Centessa Pharmaceuticals plc, a clinical-stage pharmaceutical company, has received clearance from the U.S. Food and Drug Administration (FDA) to begin a Phase 1 clinical trial for ORX142, an investigational OX2R agonist. ORX142 is the second drug candidate to emerge from Centessa’s orexin development program, which is focused on addressing neurological and neurodegenerative conditions.

ORX142 is a novel compound designed to selectively and potently activate the orexin-2 receptor (OX2R), a target believed to play a key role in regulating wakefulness and cognitive function. The upcoming Phase 1 trial will assess the safety, tolerability, and pharmacokinetics of the drug in healthy volunteers. The study will involve both single-ascending dose (SAD) and multiple-ascending dose (MAD) evaluations.

Saurabh Saha MD PhD, Chief Executive Officer of Centessa, said in a statement, “The clearance of our IND to initiate clinical studies of ORX142 represents a significant milestone, signaling the beginning of an exciting new phase in the clinical development of our OX2R agonist pipeline for indications beyond rare hypersomnias. With our most advanced OX2R agonist, ORX750, advancing in the Phase 2a CRYSTAL-1 study for the treatment of narcolepsy type 1 (NT1), narcolepsy type 2 (NT2) and idiopathic hypersomnia (IH), we are eager to leverage our insights from this new drug class and explore ORX142’s potential to treat a broad range of neurological and neurodegenerative disorders with significant unmet needs. We are excited to begin executing our ORX142 Phase 1 clinical study in acutely sleep-deprived healthy volunteers which is aimed at generating early proof-of-concept data for ORX142 this year which we expect to enable a dose selection for planned studies evaluating ORX142 in patients.”

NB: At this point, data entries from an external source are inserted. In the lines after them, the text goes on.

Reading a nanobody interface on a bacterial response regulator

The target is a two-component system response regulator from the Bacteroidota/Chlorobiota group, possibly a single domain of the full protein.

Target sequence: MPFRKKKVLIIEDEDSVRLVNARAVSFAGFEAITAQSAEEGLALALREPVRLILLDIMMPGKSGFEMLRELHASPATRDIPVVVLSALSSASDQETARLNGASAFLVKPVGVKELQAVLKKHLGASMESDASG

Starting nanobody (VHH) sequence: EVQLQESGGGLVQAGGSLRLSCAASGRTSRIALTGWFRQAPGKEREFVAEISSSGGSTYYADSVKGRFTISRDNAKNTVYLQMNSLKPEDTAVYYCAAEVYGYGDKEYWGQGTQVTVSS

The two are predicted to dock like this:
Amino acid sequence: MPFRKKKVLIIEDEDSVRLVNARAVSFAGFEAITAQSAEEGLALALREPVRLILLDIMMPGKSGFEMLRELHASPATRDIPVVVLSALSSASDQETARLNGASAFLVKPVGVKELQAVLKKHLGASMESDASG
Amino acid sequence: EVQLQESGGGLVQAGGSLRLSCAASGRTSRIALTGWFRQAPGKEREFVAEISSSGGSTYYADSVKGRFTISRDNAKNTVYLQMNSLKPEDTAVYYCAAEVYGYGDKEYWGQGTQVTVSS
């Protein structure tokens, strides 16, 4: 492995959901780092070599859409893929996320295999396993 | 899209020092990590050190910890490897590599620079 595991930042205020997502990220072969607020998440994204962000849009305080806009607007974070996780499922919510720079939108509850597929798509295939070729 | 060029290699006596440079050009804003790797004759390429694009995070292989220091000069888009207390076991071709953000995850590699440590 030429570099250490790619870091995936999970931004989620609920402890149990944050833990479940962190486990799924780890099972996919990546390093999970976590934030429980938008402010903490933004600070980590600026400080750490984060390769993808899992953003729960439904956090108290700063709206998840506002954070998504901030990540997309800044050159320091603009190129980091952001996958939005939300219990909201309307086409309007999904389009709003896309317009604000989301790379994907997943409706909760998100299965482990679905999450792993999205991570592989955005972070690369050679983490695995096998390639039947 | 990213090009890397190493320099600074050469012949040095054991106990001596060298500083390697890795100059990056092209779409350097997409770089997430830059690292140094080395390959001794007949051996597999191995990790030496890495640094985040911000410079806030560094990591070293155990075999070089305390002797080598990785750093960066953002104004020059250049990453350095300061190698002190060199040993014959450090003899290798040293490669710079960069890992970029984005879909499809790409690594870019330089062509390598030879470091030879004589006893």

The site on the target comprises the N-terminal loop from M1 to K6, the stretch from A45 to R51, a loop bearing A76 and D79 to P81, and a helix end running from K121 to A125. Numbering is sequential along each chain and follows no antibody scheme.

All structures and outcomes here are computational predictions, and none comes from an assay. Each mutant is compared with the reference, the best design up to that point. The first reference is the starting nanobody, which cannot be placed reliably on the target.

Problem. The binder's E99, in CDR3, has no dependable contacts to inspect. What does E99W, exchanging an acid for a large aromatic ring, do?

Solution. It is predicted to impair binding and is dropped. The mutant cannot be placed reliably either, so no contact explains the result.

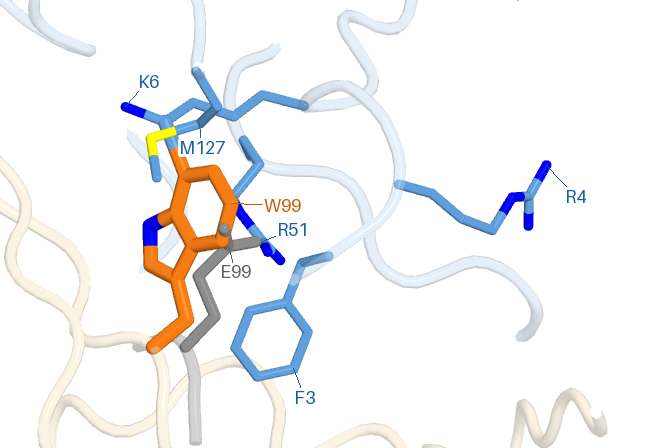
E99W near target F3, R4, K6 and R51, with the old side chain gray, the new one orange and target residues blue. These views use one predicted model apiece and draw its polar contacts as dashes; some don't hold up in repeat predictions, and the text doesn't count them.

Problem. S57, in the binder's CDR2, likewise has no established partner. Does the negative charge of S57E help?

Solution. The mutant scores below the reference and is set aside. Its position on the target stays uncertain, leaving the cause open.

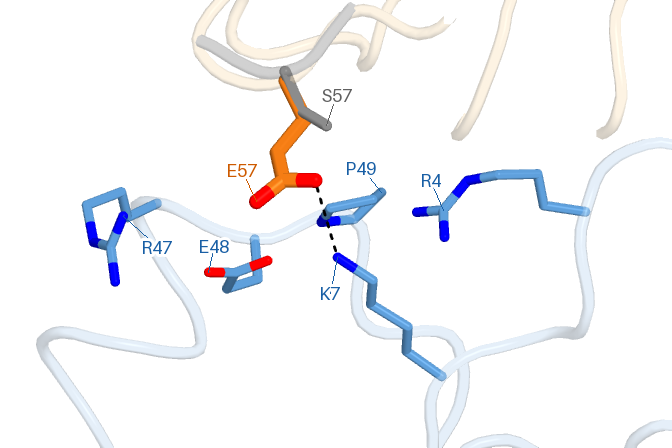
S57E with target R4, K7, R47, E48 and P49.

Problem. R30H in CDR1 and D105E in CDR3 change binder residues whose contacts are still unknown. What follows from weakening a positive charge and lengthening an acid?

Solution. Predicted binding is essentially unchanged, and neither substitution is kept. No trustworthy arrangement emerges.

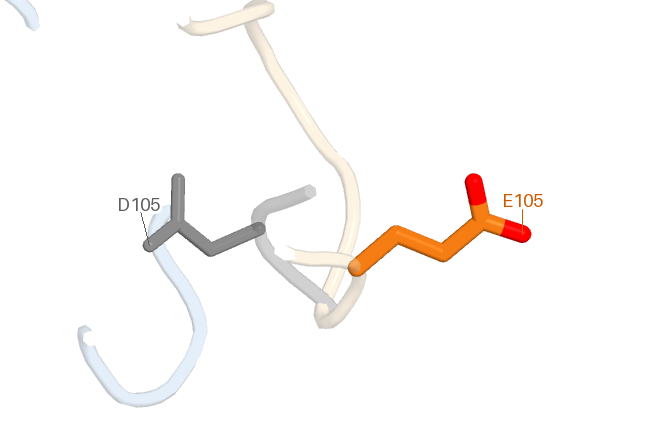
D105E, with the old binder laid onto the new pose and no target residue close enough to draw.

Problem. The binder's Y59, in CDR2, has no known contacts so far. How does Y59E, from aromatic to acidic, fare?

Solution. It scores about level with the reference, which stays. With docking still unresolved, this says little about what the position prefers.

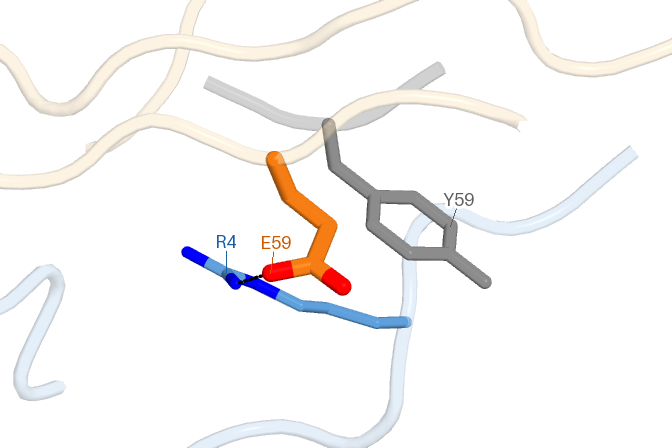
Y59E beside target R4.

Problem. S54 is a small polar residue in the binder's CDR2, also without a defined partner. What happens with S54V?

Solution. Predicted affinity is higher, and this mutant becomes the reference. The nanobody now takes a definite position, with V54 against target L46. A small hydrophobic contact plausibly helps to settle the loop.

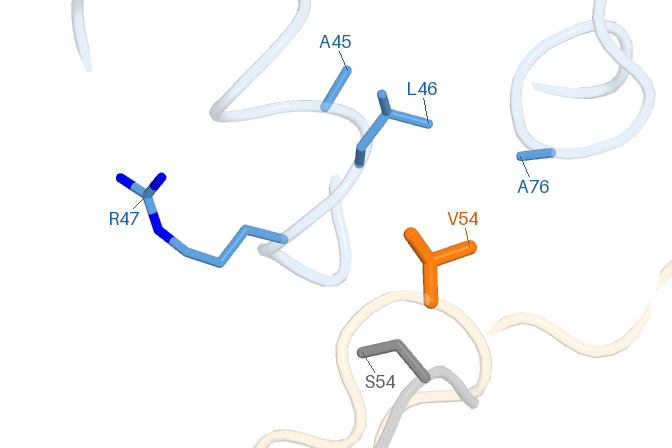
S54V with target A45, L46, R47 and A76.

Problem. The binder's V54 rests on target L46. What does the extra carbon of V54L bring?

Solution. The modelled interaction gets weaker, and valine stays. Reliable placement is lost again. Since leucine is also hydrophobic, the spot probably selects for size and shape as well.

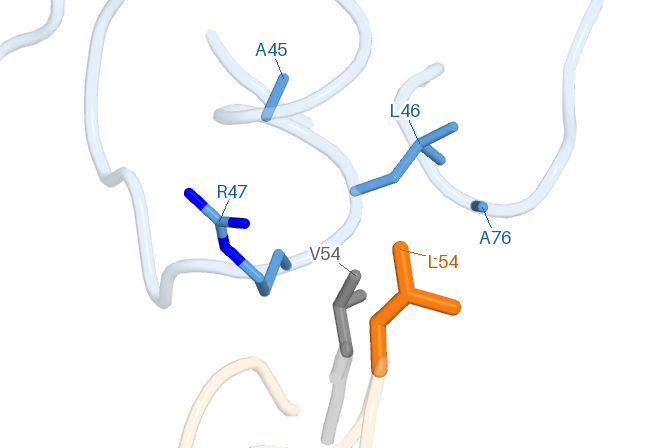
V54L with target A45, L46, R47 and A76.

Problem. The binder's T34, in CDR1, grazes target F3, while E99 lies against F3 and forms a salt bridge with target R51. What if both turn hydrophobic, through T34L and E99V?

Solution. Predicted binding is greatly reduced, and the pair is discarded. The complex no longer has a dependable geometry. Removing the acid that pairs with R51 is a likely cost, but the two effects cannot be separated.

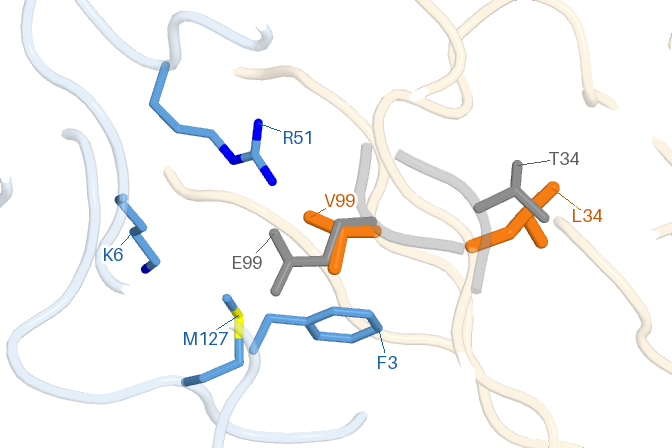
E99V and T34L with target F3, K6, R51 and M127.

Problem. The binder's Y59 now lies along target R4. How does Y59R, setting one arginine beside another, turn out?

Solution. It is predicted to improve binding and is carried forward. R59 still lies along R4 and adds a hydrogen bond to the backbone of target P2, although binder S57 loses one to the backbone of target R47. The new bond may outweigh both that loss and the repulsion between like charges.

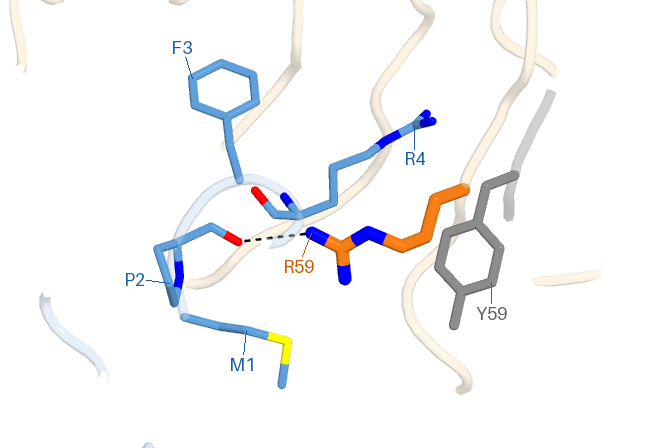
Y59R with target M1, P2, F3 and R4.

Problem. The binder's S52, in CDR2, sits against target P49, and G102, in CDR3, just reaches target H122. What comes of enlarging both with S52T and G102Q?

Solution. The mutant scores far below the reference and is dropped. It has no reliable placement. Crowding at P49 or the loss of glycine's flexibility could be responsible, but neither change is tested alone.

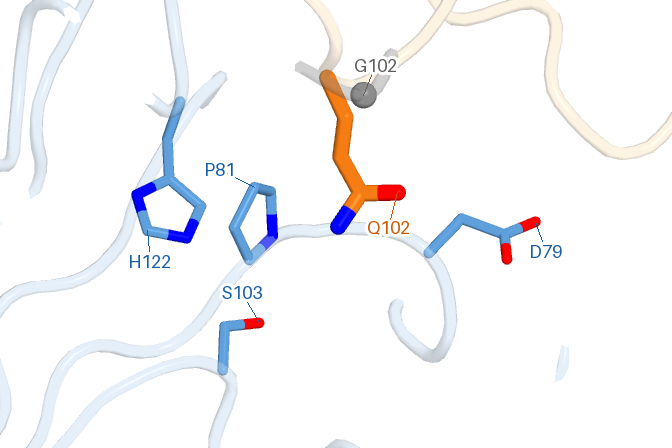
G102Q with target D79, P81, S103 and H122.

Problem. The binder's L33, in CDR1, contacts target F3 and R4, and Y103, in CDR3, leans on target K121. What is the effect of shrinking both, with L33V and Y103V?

In addition to these standard assessments, the study will include a placebo-controlled crossover pharmacodynamic (PD) component. This portion will use the Maintenance of Wakefulness Test (MWT) and the Karolinska Sleepiness Scale (KSS) to measure the effects of ORX142 on alertness in healthy adults subjected to acute sleep deprivation. Centessa plans to initiate the first-in-human trial in the near future, with initial clinical data expected later this year. The advancement of ORX142 reinforces the company's commitment to its orexin-based research and its potential to provide new treatment options for disorders that impact the brain and nervous system.